DATA FOR REVIEW: Begin

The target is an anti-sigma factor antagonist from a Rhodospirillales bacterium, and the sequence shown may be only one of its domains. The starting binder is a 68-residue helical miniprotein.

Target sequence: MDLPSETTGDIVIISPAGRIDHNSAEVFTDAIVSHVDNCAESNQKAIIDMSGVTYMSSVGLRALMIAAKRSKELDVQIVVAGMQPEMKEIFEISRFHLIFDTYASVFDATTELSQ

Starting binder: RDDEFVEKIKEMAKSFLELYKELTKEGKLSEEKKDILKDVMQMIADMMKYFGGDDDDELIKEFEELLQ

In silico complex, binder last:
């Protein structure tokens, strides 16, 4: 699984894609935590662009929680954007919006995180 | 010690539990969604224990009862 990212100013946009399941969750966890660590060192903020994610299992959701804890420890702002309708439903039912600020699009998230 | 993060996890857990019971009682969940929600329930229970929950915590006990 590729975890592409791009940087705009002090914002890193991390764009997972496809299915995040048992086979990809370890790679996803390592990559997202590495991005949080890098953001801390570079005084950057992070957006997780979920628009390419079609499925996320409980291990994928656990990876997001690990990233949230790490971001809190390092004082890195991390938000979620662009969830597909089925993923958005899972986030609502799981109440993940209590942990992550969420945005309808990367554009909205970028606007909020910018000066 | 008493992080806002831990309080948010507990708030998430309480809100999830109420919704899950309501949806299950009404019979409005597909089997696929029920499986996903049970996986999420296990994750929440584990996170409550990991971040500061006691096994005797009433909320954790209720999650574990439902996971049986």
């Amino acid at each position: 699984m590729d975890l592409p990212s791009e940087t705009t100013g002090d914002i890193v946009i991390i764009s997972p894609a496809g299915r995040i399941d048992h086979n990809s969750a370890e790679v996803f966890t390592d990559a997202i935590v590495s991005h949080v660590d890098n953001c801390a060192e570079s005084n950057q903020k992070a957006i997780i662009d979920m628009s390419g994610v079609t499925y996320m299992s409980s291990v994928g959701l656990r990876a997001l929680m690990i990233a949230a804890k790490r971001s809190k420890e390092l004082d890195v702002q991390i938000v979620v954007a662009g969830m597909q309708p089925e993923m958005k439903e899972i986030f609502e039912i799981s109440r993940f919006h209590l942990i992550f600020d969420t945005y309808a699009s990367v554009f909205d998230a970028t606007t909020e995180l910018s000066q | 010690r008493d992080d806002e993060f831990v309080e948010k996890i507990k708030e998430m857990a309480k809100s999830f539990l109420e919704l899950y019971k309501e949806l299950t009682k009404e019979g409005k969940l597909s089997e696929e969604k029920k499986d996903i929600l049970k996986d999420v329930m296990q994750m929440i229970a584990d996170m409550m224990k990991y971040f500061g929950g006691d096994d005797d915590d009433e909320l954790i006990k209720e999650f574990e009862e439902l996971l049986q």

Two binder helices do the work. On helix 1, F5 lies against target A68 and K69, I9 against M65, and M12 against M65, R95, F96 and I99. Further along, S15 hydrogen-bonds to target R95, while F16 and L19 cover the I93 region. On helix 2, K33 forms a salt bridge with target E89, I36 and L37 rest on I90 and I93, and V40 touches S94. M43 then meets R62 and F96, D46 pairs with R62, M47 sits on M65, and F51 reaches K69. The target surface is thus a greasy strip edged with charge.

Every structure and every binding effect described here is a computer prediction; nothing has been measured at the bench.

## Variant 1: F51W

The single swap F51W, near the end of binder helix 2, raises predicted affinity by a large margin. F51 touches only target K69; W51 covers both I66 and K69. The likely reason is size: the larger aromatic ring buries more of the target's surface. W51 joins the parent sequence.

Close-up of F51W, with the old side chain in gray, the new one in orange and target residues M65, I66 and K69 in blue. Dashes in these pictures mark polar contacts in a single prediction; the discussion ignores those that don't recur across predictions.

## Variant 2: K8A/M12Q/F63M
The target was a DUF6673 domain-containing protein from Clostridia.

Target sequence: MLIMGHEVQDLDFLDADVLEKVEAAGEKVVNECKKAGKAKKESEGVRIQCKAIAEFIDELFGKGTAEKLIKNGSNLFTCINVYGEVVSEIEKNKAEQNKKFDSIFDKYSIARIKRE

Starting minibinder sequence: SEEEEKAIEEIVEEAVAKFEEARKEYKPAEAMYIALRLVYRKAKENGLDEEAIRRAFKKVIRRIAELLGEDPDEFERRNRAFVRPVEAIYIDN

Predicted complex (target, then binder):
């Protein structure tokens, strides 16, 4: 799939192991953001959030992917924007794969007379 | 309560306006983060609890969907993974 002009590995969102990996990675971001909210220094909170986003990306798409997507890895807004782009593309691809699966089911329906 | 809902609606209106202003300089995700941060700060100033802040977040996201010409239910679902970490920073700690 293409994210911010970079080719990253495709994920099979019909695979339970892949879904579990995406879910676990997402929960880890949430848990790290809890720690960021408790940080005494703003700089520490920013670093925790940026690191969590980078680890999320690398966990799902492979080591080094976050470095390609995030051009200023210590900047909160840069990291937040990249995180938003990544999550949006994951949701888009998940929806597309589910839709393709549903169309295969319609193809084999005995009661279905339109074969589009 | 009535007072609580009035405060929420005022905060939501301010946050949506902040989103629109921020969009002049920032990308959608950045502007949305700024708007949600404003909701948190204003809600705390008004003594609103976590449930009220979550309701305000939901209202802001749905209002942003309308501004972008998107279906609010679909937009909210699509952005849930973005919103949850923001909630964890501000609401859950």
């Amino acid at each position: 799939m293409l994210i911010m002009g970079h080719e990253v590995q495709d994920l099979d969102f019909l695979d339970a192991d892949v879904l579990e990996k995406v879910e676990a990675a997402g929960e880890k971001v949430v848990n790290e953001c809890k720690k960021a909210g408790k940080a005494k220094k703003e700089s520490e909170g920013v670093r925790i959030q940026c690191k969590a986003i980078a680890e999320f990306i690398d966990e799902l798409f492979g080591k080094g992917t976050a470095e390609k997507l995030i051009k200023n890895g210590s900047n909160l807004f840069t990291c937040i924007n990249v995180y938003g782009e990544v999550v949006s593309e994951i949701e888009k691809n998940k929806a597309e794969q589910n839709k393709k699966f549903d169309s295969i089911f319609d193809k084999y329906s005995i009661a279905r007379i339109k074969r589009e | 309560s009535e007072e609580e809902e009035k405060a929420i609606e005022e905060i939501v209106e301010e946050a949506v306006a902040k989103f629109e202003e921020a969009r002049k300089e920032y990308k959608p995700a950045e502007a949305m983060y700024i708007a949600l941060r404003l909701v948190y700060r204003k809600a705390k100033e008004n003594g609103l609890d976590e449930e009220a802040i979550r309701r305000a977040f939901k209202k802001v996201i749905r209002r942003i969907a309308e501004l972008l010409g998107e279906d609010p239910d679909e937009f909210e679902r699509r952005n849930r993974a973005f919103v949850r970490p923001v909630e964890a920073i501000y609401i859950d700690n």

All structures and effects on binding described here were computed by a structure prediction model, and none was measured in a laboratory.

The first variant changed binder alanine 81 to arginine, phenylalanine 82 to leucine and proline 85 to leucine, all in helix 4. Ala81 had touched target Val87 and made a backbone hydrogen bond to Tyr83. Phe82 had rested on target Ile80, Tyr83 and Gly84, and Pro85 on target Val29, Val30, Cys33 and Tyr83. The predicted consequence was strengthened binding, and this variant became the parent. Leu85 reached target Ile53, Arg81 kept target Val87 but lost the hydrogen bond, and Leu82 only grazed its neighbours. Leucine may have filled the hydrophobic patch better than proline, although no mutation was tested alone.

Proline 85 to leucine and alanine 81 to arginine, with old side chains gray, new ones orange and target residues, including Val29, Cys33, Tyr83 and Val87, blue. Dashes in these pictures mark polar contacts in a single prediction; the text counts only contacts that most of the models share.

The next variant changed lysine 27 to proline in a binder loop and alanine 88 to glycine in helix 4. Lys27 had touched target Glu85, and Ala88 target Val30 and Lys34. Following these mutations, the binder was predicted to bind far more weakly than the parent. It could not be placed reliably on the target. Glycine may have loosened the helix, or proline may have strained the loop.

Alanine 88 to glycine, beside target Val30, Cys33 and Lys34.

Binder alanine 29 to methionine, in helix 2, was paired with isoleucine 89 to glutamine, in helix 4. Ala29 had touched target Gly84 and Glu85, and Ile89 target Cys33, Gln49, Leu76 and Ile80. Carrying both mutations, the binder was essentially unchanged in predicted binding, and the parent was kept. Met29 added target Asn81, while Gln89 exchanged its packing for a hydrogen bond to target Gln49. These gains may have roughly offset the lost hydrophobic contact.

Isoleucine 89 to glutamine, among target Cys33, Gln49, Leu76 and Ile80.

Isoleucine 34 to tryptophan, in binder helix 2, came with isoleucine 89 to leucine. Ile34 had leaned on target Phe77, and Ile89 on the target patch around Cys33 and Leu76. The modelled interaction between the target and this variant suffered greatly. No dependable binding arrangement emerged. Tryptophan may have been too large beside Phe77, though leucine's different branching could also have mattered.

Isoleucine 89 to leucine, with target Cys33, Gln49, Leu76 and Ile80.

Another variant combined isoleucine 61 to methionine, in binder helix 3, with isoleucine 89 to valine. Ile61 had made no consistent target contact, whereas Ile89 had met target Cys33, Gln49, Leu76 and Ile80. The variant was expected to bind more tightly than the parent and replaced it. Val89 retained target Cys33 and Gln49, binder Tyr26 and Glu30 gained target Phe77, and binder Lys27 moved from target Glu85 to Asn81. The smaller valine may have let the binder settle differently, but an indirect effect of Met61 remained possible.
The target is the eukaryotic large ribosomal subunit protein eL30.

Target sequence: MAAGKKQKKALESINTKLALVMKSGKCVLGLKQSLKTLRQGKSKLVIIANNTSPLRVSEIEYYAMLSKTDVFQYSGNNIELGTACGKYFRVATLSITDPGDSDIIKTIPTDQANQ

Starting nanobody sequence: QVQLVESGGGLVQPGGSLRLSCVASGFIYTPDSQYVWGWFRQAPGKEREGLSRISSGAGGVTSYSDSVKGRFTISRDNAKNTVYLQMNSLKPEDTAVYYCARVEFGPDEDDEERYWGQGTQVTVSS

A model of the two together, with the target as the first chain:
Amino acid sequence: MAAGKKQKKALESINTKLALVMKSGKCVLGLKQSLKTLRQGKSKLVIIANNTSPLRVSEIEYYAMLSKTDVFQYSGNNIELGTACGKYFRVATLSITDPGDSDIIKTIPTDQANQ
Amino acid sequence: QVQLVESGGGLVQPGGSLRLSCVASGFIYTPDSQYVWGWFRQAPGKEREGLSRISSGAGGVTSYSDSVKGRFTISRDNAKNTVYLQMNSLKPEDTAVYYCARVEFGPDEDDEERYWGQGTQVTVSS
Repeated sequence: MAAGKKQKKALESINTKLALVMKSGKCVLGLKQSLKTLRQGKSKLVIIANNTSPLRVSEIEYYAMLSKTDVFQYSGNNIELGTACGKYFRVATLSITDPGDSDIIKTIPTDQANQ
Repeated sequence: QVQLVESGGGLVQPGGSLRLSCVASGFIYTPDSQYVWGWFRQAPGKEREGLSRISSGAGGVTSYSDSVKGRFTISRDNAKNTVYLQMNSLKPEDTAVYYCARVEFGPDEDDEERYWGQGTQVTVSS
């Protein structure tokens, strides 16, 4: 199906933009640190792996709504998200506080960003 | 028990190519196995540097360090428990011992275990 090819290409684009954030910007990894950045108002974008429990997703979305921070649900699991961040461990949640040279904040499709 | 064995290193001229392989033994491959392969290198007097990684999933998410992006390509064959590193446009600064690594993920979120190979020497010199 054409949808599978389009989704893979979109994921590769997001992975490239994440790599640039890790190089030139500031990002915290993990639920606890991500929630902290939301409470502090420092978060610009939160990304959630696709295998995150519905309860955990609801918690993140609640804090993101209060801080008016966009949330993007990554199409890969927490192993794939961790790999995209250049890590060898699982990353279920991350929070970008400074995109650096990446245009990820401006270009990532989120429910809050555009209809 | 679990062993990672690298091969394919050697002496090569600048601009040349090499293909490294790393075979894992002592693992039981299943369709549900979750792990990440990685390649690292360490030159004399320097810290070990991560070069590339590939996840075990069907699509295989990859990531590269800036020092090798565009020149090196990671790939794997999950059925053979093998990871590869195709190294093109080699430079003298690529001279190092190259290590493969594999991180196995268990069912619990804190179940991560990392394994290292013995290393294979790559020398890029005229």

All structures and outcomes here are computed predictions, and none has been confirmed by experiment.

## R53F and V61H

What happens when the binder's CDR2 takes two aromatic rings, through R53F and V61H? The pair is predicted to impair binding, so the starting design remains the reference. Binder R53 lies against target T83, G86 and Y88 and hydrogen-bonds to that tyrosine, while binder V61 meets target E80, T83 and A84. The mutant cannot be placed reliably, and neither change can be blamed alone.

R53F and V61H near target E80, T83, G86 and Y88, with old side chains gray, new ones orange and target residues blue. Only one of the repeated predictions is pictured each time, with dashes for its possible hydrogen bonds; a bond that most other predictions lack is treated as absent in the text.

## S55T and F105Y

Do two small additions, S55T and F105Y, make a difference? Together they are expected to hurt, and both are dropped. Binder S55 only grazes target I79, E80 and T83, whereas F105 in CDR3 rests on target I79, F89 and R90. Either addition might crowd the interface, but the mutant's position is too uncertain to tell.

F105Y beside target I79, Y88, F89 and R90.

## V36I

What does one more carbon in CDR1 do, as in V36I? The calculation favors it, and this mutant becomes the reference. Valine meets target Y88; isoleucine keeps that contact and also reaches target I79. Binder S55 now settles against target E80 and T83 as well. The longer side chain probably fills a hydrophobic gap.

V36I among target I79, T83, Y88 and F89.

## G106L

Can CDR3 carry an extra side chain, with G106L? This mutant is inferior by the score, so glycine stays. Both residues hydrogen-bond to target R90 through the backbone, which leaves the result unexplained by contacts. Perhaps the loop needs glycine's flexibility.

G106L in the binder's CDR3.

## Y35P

DATA FOR REVIEW: End

For the lines above, output exactly those from the line containing "## Variant 1: F51W" through the line containing "Predicted complex (target, then", and skip the others.

## Variant 1: F51W

The single swap F51W, near the end of binder helix 2, raises predicted affinity by a large margin. F51 touches only target K69; W51 covers both I66 and K69. The likely reason is size: the larger aromatic ring buries more of the target's surface. W51 joins the parent sequence.

Close-up of F51W, with the old side chain in gray, the new one in orange and target residues M65, I66 and K69 in blue. Dashes in these pictures mark polar contacts in a single prediction; the discussion ignores those that don't recur across predictions.

## Variant 2: K8A/M12Q/F63M
The target was a DUF6673 domain-containing protein from Clostridia.

Target sequence: MLIMGHEVQDLDFLDADVLEKVEAAGEKVVNECKKAGKAKKESEGVRIQCKAIAEFIDELFGKGTAEKLIKNGSNLFTCINVYGEVVSEIEKNKAEQNKKFDSIFDKYSIARIKRE

Starting minibinder sequence: SEEEEKAIEEIVEEAVAKFEEARKEYKPAEAMYIALRLVYRKAKENGLDEEAIRRAFKKVIRRIAELLGEDPDEFERRNRAFVRPVEAIYIDN

Predicted complex (target, then binder):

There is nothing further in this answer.